In 1842, Stephen's son, James Spruill (1816-1896), married Miss Millie Adams (1821-1896). They moved from Sandy Springs to the current site of the Spruill Homeplace, and were among the first white settlers of Dunwoody. James' son, Thomas Franklin Spruill (1846-1920), a private in the Confederate Army, is listed as having surrendered to Union troops in Greensboro, North Carolina in 1865. After Thomas married Naomi Martin (1844-1941) in 1867, the "keeping room" addition was added to the rear of the original Homeplace to accommodate the growing family.
Stephen Thomas Spruill
When Thomas' son, Stephen Thomas Spruill (1870-1967), married Miss Mollie Lee Carter (1872-1932) of Sandy Springs in 1889, the Homeplace was presented to them as a wedding gift. Stephen was to live in the Homeplace and farm the land his family had farmed for generations, until his death in 1967. It was Stephen who, in 1905, tore down the original Homeplace because it was infested with termites and rebuilt the Homeplace as we know it today. Throughout the early twentieth century, Stephen acquired land from neighboring farms, and by the time of his death was one of the most prosperous farmers and largest land owners in both Fulton and DeKalb counties. Most of Stephen and Mollie Lee's descendants continue to live in the Dunwoody area.
The Box House
In 1905, Stephen Spruill (1870-1967), Thomas' son tore down the log house built by his grandfather, and using the 1867 addition as an anchor, he then built the "box house." The "box house" consists of the four rooms and a central hallway which runs the length of the house. The hallway and high ceilings (14 ft.) facilitated air circulation during hot Southern summers before air conditioning. With its simple architecture, the Spruill House is a fine example of Southern farmhouses from this period.
The house rests on a brick pier foundation and uses a typical floor joint and wall stud system. The walls are constructed of sawn wood studs, and the roof exhibits a combination of both hip and roof gable roofing.
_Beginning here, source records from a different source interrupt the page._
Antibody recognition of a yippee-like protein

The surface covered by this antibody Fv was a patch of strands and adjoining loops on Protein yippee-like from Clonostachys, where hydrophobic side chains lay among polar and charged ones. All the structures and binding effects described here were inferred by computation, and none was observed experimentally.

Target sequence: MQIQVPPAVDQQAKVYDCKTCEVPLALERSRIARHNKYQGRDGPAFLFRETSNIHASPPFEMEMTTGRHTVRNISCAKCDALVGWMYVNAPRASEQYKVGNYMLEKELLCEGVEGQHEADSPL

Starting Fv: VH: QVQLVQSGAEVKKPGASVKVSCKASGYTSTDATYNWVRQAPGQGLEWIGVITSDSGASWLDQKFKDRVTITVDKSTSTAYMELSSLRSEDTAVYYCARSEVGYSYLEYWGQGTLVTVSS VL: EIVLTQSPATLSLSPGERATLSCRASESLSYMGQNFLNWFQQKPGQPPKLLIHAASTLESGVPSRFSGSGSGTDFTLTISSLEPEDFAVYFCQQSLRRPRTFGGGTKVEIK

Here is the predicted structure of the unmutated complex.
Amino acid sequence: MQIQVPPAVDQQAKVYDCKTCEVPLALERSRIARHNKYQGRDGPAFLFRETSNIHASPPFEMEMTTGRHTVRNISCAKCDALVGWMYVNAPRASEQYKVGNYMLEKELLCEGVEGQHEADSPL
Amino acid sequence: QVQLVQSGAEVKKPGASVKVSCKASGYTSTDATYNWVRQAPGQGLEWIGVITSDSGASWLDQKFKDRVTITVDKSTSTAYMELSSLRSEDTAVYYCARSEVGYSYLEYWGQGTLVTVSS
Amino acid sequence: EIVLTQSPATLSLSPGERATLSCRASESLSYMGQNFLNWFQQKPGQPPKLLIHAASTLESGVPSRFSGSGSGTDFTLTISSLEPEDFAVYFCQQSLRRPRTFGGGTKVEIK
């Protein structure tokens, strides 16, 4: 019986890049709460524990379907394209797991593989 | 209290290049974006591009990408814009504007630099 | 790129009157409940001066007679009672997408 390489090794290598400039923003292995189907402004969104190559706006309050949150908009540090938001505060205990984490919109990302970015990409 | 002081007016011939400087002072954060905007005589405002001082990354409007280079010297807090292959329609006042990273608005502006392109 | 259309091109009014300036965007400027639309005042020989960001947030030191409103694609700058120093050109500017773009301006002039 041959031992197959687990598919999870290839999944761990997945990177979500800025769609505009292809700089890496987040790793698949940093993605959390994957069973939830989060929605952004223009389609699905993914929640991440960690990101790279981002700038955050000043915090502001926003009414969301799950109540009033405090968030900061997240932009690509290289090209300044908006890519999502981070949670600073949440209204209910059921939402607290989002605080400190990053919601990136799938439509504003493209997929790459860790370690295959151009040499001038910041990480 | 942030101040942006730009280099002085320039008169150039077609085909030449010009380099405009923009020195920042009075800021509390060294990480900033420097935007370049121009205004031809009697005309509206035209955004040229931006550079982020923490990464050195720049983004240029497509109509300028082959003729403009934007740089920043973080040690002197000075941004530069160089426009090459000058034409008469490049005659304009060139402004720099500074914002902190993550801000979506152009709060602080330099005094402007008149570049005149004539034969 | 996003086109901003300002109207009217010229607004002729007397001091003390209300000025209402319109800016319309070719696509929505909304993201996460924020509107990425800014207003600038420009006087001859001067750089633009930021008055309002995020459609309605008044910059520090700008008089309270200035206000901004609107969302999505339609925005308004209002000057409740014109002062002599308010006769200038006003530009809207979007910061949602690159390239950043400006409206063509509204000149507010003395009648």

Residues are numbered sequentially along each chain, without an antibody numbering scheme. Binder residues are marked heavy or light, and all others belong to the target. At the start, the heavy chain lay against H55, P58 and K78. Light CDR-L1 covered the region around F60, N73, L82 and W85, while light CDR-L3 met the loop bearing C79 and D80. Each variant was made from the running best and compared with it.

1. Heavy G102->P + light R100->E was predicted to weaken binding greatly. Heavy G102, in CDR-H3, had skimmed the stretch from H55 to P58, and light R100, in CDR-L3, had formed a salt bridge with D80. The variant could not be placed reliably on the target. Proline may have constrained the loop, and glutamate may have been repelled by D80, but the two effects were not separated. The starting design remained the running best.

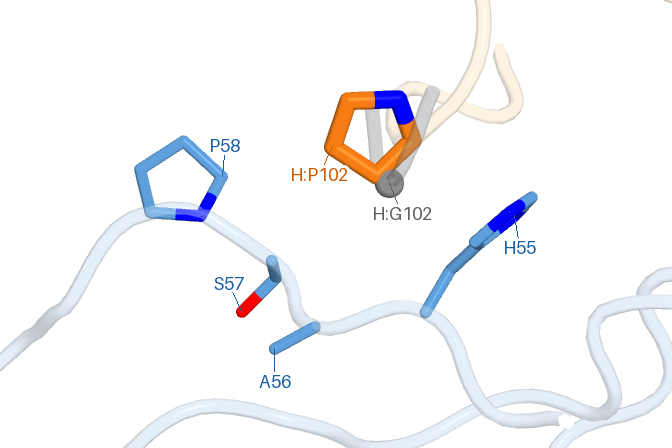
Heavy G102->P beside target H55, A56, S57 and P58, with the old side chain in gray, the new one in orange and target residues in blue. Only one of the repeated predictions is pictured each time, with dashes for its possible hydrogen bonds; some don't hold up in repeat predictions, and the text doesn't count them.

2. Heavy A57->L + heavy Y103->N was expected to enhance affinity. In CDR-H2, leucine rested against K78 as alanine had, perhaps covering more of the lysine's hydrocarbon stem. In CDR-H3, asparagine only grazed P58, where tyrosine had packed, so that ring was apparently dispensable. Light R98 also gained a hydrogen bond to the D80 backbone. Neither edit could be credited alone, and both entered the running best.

The exterior is composed of mill cut lap-board siding, which may very well have been supplied by the Spruill's Mill in North Fulton County.
The front facade has six columns and two pilasters. It features Victorian detailing, such as spindle work and flat jig-saw cut trim, which give the house its special charm. (This trim was added a few years after the house was built, perhaps because woodworking machinery and the growth of the railroad system made precut Victorian detailing more accessible in those years.) The shutters on the front facade can swing open or remain shut. The side and the back proches are informal and less ornate. Similar to the railing currently found on the back porch, the original facade railing was comprised of horizontal strips of lumber.
In 1937, Stephen and his second wife, Ethel Warren Spruill, remodeled and updated the house. During the remodeling, the wall which separated the living room and hallway was removed to make the living room more spacious, and a modern kitchen and bath were installed.
Smokehouse & Seed House
There are two outbuilding still standing along with the house. The smokehouse was built in the 1840s, at the same time as the original log house. Iron hooks, upon which meat was hung to be dried and cured, can still be seen along the smokehouse's walls. The smokehouse is constructed of large round logs similar to those in the original house.
The second outbuilding is a seed house. Here, staple farm supplies, such as corn, wheat, and cotton seed were stored. The seed house was built in the early twentieth century and is made up entirely of mill cut lap-board siding, with no rounded logs.